At the same time, there’s something troubling my brain, mind, whatever you want to call it – like there’s something happening today that I’ve been dreading for ages, except I just can’t put my finger on what it actually is yet?

Some time in the early afternoon, I roll out of the old Father Ted and I tip downstairs, quietly cursing the mother of Gerard Aadrian Heineken for not faking a headache the night her son was conceived. I push the door of the kitchen and that’s when I suddenly remember the reason I coloured this day in black in my Shred Focking Everything desk diary.

There’s a humungous banner with the words, “Happy Birthday, Honor!” covering most of the wall opposite me. Every surface in the room has a candy necklace trim on it and there are balloons everywhere, the colours apparently chosen with the specific intention of hurting my delicate eyes.

And there, sitting at the island in the middle of the kitchen, up to their eyes in paper gorlands and floral pom poms, are my wife and my however-old-she-is-today daughter.

“I, er, might hit Dalkey,” I go, “get a bit of brekky inside me.”

Except Sorcha is too quick for me. She’s like, “You’re not leaving this house, Ross. The porty storts in two hours,” and, with her eyes, she orders me to sit down.

“Oh my God,” Honor goes, “you smell like a pub floor.” There’s a reason for that, which I won’t go into.

She pushes something across the countertop to me, which turns out to be a sheet of big, round stickers, each of which has her face on it, actually smiling – a very rare event that someone has somehow managed to capture on camera. “Stort filling goodie bags, then sticker them closed with these.”

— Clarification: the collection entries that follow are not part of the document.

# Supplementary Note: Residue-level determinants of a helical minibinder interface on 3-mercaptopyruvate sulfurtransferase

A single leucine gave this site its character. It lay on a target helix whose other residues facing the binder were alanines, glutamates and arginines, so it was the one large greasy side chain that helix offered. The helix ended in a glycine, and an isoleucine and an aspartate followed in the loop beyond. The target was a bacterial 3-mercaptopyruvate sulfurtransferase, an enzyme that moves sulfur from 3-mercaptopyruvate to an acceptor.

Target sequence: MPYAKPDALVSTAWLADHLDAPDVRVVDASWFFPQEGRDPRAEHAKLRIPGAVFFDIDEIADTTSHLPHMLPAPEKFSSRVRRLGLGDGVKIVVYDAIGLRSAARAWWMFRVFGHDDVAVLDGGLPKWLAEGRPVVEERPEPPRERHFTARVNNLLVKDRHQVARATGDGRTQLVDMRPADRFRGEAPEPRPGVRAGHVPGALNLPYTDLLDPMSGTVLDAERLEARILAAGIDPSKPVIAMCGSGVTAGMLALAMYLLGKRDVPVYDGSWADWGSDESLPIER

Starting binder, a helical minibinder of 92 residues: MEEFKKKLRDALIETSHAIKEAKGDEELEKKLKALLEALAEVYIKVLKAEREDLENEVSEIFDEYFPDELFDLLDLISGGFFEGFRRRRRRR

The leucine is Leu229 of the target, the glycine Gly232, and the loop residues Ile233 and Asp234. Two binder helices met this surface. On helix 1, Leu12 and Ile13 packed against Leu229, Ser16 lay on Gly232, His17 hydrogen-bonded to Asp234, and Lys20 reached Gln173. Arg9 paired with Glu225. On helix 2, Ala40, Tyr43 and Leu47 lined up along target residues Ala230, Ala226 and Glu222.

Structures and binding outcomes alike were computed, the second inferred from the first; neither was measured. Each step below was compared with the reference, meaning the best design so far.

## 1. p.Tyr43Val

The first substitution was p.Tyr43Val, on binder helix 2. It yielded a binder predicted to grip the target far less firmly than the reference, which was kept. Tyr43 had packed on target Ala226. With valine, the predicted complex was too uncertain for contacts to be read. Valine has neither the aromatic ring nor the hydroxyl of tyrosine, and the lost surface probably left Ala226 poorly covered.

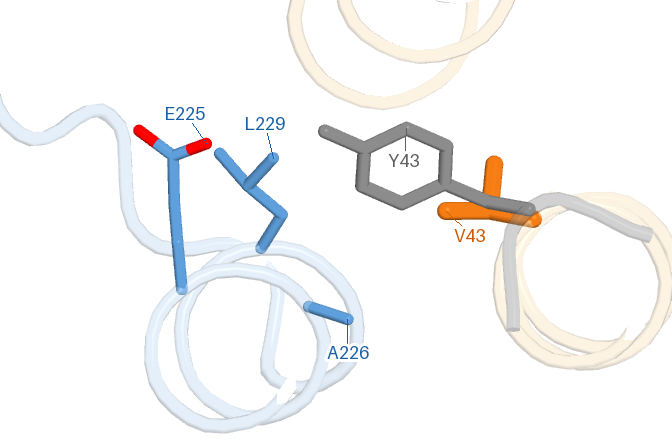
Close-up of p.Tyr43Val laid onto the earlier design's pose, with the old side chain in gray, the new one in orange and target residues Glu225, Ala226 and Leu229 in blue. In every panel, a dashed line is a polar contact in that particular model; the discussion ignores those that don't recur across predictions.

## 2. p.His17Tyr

I’m there, “What am I putting into these bags?”

Honor points out this pile of junk next to my left elbow. She goes, “The theme is of the porty is Movie Stor. Each bag gets a feather boa, a pair of sunglasses, a lip gloss, a pencil and a spiral notebook – that’s so people can ask me for my autograph.”

There’s no real answer to that, so I end up just getting to work.

Sorcha’s phone beeps. It ends up being a text message. She goes, “It’s from Perdita,” she goes, meaning presumably Perdita Powell, who was in UCD with her. She has a face like Naomi Young but a chest as flat as a dead man’s EKG. That’s not strictly relevant to the story. I’m just pointing it out as a fact. “Oh, no! She says little Georgina can’t make it! She’s come down with chicken pox! Awww!”

“She’s no loss,” Honor goes. “She’s actually a sap. And a knob.”

Sorcha there, “We don’t speak ill of people, Honor – remember?” and she goes back to what she was doing, in other words writing out menus, which I can’t help but notice are cut into the shape of sleep masks.